** Opening RECORDS FOR THIS TASK block **

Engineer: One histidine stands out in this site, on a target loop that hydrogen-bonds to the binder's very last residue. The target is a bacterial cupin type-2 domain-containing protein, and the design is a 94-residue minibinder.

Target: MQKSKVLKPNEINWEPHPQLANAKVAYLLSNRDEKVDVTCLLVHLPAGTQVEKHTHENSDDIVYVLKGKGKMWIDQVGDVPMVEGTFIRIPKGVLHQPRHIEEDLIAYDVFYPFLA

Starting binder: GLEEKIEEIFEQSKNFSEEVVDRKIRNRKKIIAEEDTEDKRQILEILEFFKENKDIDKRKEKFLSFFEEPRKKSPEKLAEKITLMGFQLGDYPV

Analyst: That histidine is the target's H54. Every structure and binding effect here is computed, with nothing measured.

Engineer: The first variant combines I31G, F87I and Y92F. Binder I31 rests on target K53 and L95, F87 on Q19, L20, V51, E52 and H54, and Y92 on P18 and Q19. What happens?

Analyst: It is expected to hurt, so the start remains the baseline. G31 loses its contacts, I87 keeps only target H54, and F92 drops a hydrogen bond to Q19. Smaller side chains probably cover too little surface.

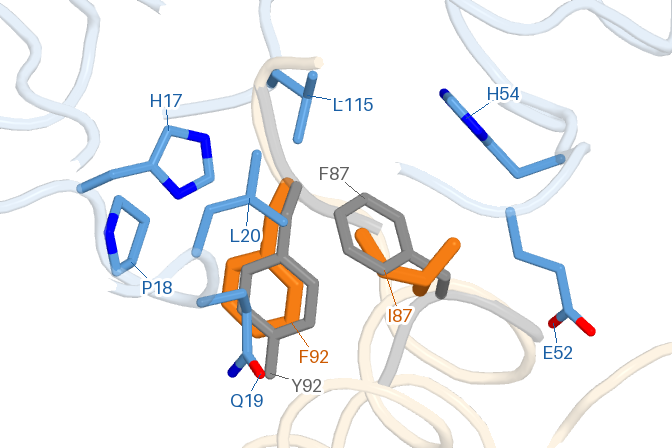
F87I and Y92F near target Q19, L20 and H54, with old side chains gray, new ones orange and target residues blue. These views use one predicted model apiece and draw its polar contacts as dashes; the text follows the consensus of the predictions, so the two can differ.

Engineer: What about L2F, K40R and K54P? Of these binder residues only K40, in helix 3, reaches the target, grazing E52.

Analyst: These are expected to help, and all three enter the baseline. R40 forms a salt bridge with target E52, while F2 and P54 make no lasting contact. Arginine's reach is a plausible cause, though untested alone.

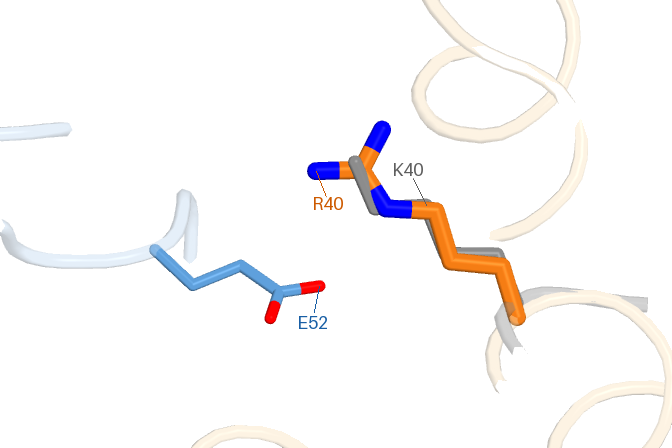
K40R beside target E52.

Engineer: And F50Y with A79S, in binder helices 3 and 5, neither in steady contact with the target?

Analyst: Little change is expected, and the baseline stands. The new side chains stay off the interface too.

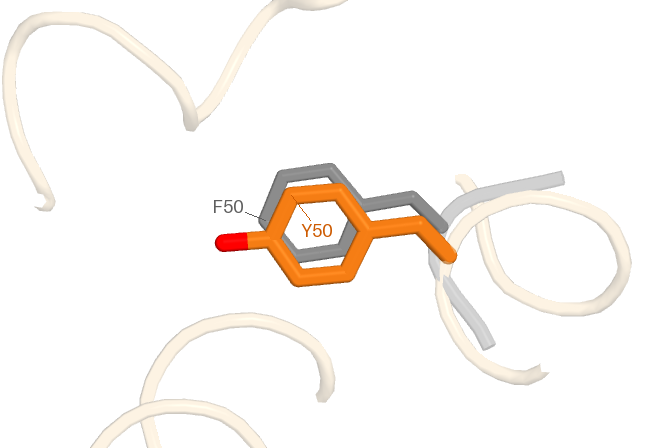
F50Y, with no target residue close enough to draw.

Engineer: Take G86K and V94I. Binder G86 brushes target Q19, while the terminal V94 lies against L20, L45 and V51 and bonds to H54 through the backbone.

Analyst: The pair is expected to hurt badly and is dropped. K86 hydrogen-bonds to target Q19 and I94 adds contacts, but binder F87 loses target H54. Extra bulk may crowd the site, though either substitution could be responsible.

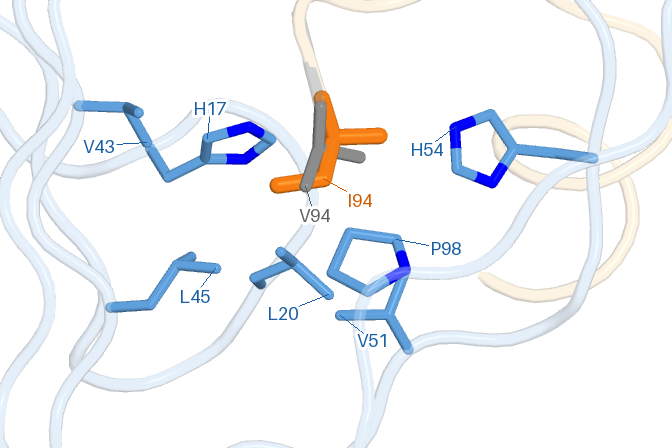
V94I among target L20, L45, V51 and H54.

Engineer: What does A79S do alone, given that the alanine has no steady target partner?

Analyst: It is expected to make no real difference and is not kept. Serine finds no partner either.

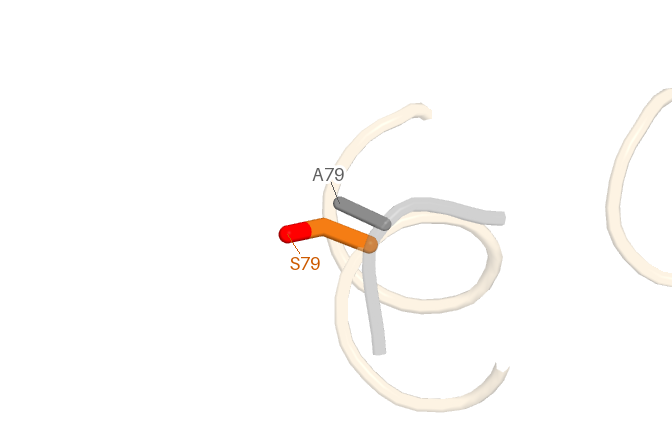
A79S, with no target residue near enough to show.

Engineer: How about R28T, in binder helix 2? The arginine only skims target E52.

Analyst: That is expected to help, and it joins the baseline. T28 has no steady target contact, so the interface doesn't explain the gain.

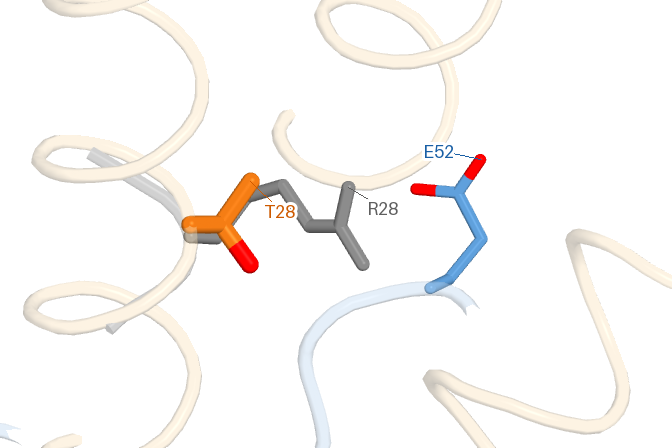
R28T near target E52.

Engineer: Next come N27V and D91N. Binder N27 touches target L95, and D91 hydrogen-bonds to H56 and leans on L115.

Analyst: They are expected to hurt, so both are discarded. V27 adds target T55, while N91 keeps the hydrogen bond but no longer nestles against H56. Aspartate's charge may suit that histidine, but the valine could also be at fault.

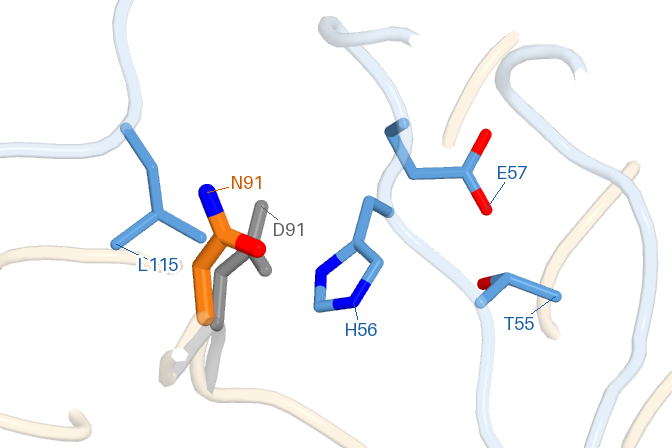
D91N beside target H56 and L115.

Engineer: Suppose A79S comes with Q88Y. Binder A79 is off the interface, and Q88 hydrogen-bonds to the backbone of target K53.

** Closing RECORDS FOR THIS TASK block **

Keep to the stretch from the line containing "V94I among target L20, L45, V51 and H54." through the line containing "A79S, with no", both ends included, and copy it exactly from the listing above, minus the pictures.

* [YOUR SOLUTION]:
V94I among target L20, L45, V51 and H54.

Engineer: What does A79S do alone, given that the alanine has no steady target partner?

Analyst: It is expected to make no real difference and is not kept. Serine finds no partner either.

A79S, with no target residue near enough to show.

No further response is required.